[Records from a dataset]
***
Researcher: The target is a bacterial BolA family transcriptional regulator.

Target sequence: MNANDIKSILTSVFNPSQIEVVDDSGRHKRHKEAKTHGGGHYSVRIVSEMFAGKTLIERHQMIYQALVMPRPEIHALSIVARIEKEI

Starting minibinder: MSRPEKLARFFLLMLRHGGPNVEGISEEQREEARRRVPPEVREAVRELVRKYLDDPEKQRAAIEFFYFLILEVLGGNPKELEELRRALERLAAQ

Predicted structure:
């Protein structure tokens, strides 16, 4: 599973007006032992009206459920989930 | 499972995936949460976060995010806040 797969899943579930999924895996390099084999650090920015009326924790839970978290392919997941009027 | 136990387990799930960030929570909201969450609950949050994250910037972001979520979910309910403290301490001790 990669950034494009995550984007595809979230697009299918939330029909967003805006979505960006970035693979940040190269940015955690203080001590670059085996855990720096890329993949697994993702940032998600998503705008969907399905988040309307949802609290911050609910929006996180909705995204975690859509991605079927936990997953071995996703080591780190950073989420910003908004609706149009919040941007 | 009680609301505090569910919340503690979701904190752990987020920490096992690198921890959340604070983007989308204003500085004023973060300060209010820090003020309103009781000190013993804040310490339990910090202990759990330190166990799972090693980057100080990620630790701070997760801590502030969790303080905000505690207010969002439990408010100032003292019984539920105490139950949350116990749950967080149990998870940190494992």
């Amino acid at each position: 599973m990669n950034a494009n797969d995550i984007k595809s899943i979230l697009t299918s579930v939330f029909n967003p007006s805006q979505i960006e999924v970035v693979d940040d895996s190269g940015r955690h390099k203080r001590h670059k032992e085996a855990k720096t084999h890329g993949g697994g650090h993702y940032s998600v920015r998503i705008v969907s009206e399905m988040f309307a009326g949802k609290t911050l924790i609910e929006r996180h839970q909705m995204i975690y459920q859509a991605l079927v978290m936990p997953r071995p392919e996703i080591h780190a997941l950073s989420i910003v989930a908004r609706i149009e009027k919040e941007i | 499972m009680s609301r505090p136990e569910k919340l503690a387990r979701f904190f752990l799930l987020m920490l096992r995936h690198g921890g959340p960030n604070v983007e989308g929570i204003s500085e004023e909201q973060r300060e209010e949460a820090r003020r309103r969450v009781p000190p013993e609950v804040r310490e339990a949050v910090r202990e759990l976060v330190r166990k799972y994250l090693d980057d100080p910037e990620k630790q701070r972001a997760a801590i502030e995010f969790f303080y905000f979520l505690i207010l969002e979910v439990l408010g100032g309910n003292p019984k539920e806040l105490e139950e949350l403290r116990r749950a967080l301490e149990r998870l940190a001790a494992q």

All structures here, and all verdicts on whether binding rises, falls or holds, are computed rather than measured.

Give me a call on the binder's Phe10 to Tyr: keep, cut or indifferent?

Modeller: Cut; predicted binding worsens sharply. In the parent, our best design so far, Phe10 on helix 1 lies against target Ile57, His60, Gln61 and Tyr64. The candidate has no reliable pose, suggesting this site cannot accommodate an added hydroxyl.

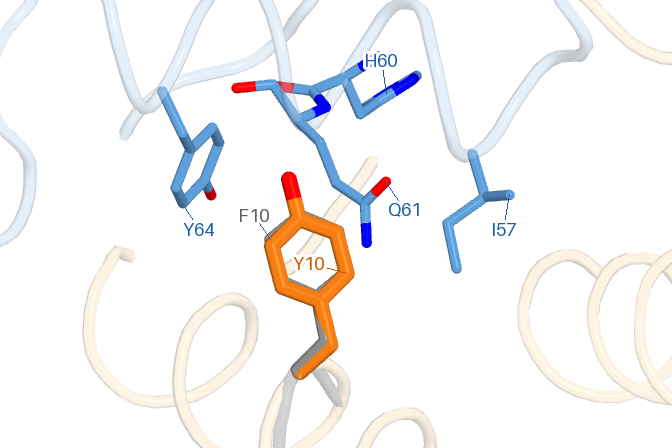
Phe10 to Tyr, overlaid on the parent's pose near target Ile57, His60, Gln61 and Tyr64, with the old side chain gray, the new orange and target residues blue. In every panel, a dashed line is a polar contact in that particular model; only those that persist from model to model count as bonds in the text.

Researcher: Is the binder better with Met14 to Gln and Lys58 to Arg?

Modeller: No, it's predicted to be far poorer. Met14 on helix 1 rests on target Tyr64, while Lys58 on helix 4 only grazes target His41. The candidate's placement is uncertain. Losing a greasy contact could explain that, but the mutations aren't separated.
***
Problem description
Leave every image out and retype the entries above word for word.

Problem solution
Researcher: The target is a bacterial BolA family transcriptional regulator.

Target sequence: MNANDIKSILTSVFNPSQIEVVDDSGRHKRHKEAKTHGGGHYSVRIVSEMFAGKTLIERHQMIYQALVMPRPEIHALSIVARIEKEI

Starting minibinder: MSRPEKLARFFLLMLRHGGPNVEGISEEQREEARRRVPPEVREAVRELVRKYLDDPEKQRAAIEFFYFLILEVLGGNPKELEELRRALERLAAQ

Predicted structure:
């Protein structure tokens, strides 16, 4: 599973007006032992009206459920989930 | 499972995936949460976060995010806040 797969899943579930999924895996390099084999650090920015009326924790839970978290392919997941009027 | 136990387990799930960030929570909201969450609950949050994250910037972001979520979910309910403290301490001790 990669950034494009995550984007595809979230697009299918939330029909967003805006979505960006970035693979940040190269940015955690203080001590670059085996855990720096890329993949697994993702940032998600998503705008969907399905988040309307949802609290911050609910929006996180909705995204975690859509991605079927936990997953071995996703080591780190950073989420910003908004609706149009919040941007 | 009680609301505090569910919340503690979701904190752990987020920490096992690198921890959340604070983007989308204003500085004023973060300060209010820090003020309103009781000190013993804040310490339990910090202990759990330190166990799972090693980057100080990620630790701070997760801590502030969790303080905000505690207010969002439990408010100032003292019984539920105490139950949350116990749950967080149990998870940190494992």
């Amino acid at each position: 599973m990669n950034a494009n797969d995550i984007k595809s899943i979230l697009t299918s579930v939330f029909n967003p007006s805006q979505i960006e999924v970035v693979d940040d895996s190269g940015r955690h390099k203080r001590h670059k032992e085996a855990k720096t084999h890329g993949g697994g650090h993702y940032s998600v920015r998503i705008v969907s009206e399905m988040f309307a009326g949802k609290t911050l924790i609910e929006r996180h839970q909705m995204i975690y459920q859509a991605l079927v978290m936990p997953r071995p392919e996703i080591h780190a997941l950073s989420i910003v989930a908004r609706i149009e009027k919040e941007i | 499972m009680s609301r505090p136990e569910k919340l503690a387990r979701f904190f752990l799930l987020m920490l096992r995936h690198g921890g959340p960030n604070v983007e989308g929570i204003s500085e004023e909201q973060r300060e209010e949460a820090r003020r309103r969450v009781p000190p013993e609950v804040r310490e339990a949050v910090r202990e759990l976060v330190r166990k799972y994250l090693d980057d100080p910037e990620k630790q701070r972001a997760a801590i502030e995010f969790f303080y905000f979520l505690i207010l969002e979910v439990l408010g100032g309910n003292p019984k539920e806040l105490e139950e949350l403290r116990r749950a967080l301490e149990r998870l940190a001790a494992q």

All structures here, and all verdicts on whether binding rises, falls or holds, are computed rather than measured.

Give me a call on the binder's Phe10 to Tyr: keep, cut or indifferent?

Modeller: Cut; predicted binding worsens sharply. In the parent, our best design so far, Phe10 on helix 1 lies against target Ile57, His60, Gln61 and Tyr64. The candidate has no reliable pose, suggesting this site cannot accommodate an added hydroxyl.

Phe10 to Tyr, overlaid on the parent's pose near target Ile57, His60, Gln61 and Tyr64, with the old side chain gray, the new orange and target residues blue. In every panel, a dashed line is a polar contact in that particular model; only those that persist from model to model count as bonds in the text.

Researcher: Is the binder better with Met14 to Gln and Lys58 to Arg?

Modeller: No, it's predicted to be far poorer. Met14 on helix 1 rests on target Tyr64, while Lys58 on helix 4 only grazes target His41. The candidate's placement is uncertain. Losing a greasy contact could explain that, but the mutations aren't separated.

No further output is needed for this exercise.